Im späten Mittelalter wurde zwischen alter Klausurostwand und Querhaus ein kleiner, fast quadratischer Raum angefügt, dessen Fußboden gegen die Oberfläche mindestens 1,20 m eingetieft worden war. In der Nordwestecke des Baus gab es einen sehr schmalen Zugang. Eine Deutung dieses Bauwerks als Ossuarium (Beinhaus) ist sehr wahrscheinlich, wenngleich sich keinerlei menschliche Skelettreste im Innenraum fanden. Vielleicht hatte man diese im 16. Jahrhundert auf den neu geschaffenen Domfriedhof überführt.
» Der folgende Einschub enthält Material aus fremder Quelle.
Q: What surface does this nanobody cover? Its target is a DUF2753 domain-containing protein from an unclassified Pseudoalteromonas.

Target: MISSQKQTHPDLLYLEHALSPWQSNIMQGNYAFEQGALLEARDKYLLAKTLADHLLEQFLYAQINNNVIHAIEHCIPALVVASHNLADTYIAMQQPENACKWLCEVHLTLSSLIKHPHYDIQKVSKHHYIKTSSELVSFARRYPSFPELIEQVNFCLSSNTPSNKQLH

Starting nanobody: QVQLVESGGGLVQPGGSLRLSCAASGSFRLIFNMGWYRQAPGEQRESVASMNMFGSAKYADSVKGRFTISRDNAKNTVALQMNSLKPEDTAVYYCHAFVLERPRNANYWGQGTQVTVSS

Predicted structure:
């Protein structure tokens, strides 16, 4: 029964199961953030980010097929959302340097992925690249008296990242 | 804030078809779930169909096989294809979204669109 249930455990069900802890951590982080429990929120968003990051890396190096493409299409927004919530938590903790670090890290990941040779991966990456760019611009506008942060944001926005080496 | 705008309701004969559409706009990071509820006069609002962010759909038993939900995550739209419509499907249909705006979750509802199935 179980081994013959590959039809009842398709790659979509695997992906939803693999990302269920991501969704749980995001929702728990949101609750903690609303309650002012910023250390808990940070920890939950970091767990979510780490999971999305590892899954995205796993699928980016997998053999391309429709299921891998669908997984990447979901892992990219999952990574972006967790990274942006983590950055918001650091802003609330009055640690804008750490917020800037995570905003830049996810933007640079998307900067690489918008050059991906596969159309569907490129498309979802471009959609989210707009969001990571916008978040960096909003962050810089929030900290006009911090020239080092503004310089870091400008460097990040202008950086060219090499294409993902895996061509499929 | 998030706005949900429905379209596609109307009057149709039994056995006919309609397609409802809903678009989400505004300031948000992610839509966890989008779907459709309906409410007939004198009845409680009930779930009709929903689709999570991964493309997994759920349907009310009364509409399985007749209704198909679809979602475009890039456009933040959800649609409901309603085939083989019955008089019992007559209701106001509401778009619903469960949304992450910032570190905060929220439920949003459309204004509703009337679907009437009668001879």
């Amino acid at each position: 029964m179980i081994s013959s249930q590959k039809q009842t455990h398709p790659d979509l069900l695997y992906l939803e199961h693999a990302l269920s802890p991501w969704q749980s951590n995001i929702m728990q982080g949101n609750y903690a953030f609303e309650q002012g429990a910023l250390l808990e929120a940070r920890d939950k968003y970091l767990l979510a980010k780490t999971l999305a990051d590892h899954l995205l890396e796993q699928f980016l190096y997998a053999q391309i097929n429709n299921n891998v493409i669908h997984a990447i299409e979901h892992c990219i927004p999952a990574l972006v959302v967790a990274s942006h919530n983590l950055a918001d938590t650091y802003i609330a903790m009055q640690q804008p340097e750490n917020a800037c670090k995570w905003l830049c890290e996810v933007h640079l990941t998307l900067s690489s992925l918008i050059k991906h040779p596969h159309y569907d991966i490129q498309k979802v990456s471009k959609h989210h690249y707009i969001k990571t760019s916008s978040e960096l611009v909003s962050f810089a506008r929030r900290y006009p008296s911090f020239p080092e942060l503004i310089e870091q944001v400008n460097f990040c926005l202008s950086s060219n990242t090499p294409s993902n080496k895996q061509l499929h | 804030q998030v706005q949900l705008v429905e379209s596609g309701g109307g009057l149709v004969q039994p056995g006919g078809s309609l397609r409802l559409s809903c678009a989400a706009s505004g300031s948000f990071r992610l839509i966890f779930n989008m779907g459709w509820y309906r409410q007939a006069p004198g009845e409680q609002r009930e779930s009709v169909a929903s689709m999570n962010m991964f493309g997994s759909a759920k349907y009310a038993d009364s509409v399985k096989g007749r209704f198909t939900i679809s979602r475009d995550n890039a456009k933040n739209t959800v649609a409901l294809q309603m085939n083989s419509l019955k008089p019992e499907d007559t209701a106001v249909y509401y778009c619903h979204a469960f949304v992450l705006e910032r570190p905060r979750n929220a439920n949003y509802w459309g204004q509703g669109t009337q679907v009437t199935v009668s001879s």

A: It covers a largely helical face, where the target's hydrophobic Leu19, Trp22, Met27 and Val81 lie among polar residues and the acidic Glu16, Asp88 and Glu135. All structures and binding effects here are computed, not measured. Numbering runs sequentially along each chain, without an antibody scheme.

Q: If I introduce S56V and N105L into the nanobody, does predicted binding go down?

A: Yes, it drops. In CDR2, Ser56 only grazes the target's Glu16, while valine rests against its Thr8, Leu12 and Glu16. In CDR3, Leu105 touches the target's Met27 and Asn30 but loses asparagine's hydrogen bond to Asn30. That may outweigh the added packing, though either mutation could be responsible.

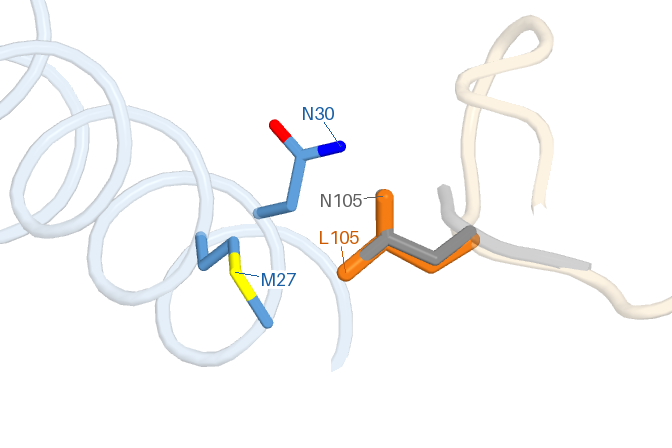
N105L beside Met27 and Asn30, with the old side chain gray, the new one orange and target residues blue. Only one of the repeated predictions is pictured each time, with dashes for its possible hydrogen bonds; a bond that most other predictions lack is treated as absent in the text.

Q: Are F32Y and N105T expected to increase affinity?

Nach der endgültigen Aufgabe der Idee der Wiedererrichtung der Domklausur auf der Nordseite der Kirche wurde der nun freie Platz sehr intensiv für Bestattungen genutzt. Bei der Untersuchung konnten mehr als 70 Gräber dokumentiert werden. In einigen Fällen - insbesondere bei Kindergräbern - hatte man mehrere Tote in einem einzigen Grab bestattet. In einem Fall hatten mindestens 7 Kinder in einer Grabgrube ihre letzte Ruhe gefunden.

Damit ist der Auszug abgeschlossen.